:: Input records ::
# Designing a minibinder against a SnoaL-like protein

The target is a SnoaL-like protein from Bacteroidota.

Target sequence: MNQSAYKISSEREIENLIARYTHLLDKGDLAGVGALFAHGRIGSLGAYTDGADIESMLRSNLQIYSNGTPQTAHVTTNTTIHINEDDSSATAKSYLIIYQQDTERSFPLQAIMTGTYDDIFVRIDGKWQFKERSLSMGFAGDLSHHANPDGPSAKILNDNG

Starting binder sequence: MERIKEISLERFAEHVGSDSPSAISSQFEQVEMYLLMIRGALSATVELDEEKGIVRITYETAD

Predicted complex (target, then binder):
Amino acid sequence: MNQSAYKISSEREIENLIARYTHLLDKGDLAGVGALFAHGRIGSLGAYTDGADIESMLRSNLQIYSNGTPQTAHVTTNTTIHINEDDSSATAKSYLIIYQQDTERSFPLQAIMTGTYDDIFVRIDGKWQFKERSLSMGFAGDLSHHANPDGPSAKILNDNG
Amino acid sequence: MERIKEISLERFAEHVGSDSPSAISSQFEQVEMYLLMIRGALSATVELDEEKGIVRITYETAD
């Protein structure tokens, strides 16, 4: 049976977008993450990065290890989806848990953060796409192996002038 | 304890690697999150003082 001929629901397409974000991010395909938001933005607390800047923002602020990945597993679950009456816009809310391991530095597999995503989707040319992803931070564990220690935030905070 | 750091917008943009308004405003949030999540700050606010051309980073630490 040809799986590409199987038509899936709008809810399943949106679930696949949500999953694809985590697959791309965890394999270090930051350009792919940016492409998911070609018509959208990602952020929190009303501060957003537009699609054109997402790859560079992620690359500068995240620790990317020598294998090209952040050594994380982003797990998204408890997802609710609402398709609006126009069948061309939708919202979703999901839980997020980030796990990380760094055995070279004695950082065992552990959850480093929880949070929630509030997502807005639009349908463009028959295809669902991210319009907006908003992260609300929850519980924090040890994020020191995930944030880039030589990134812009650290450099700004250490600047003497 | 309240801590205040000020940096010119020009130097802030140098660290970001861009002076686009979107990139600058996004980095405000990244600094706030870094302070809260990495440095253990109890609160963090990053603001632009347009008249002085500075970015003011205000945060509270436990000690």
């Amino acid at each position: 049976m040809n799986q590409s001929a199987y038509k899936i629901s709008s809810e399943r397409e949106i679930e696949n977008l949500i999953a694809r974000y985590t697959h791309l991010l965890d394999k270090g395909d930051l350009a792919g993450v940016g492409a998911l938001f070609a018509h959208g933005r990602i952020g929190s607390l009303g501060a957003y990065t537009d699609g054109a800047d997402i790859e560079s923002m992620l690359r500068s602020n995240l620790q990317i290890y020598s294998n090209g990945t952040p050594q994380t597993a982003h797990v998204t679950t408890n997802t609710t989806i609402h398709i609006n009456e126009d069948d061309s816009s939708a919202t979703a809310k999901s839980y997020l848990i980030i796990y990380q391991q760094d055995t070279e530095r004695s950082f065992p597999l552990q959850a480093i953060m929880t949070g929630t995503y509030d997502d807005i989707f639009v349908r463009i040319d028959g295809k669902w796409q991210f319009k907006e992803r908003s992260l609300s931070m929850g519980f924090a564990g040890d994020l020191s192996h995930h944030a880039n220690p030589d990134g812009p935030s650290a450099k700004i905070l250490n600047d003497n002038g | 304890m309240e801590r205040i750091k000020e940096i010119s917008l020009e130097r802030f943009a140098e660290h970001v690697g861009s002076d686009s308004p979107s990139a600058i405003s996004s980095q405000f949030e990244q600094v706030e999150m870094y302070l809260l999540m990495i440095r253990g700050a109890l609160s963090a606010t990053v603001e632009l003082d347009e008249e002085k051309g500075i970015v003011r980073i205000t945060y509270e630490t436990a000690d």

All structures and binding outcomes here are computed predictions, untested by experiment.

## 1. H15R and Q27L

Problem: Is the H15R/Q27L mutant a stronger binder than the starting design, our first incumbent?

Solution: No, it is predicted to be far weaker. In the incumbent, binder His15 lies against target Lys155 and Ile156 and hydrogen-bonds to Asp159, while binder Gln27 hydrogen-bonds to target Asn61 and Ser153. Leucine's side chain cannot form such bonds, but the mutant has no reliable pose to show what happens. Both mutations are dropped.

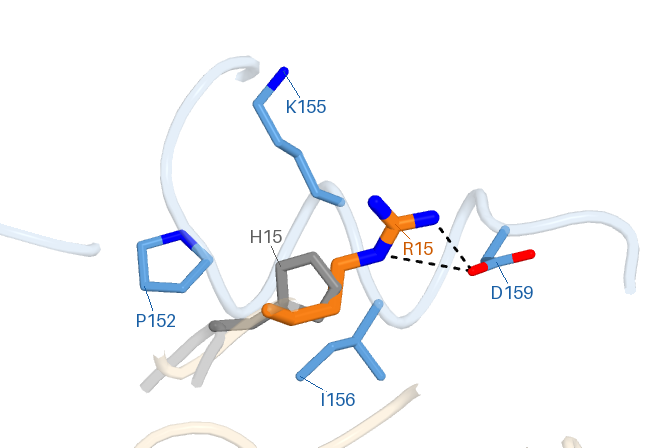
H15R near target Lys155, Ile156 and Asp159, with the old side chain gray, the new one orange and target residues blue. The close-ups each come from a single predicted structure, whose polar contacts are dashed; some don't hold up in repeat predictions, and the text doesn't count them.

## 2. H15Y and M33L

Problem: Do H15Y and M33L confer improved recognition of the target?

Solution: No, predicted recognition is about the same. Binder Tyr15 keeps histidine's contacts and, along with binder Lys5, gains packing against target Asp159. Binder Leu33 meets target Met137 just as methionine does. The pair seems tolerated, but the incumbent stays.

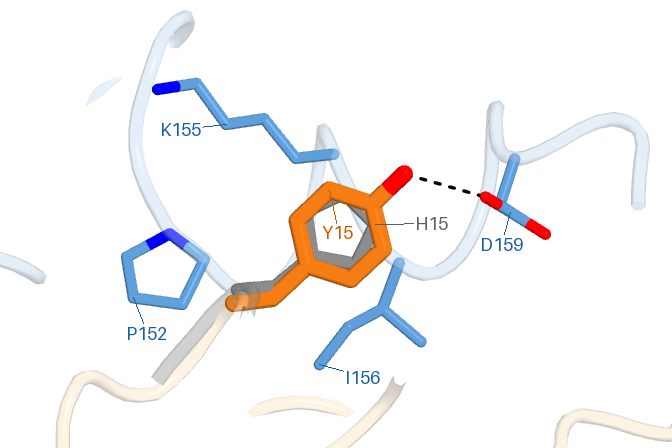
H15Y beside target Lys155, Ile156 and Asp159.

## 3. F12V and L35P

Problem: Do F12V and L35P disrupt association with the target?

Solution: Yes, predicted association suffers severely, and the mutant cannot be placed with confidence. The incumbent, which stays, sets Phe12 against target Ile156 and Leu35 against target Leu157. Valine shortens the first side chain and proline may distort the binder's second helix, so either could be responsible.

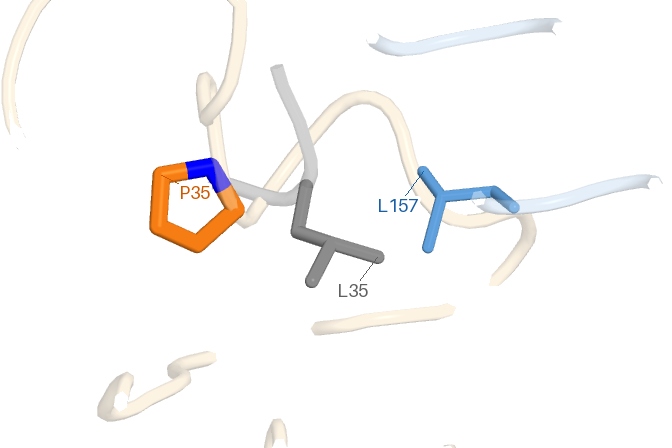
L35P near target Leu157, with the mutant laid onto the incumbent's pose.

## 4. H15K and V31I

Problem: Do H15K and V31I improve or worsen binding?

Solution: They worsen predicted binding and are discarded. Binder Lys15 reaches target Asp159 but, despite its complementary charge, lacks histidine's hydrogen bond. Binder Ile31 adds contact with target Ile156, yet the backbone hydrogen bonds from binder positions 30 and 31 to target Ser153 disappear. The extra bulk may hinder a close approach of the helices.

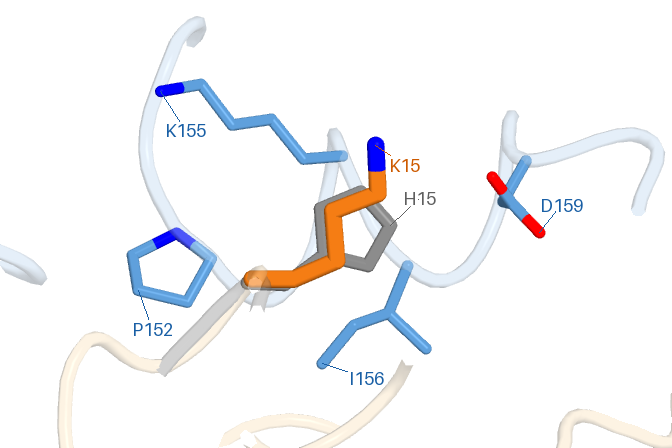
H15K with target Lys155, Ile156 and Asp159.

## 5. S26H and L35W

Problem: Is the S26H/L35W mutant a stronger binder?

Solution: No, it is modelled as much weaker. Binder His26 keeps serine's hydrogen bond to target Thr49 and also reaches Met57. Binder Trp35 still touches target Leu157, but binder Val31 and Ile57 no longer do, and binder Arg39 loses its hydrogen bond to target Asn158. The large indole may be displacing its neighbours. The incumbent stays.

:: Assigned task ::
Find "histidine" in the preceding records. Copy each line that holds it.

:: Written solution ::
Solution: No, predicted recognition is about the same. Binder Tyr15 keeps histidine's contacts and, along with binder Lys5, gains packing against target Asp159. Binder Leu33 meets target Met137 just as methionine does. The pair seems tolerated, but the incumbent stays.
Solution: They worsen predicted binding and are discarded. Binder Lys15 reaches target Asp159 but, despite its complementary charge, lacks histidine's hydrogen bond. Binder Ile31 adds contact with target Ile156, yet the backbone hydrogen bonds from binder positions 30 and 31 to target Ser153 disappear. The extra bulk may hinder a close approach of the helices.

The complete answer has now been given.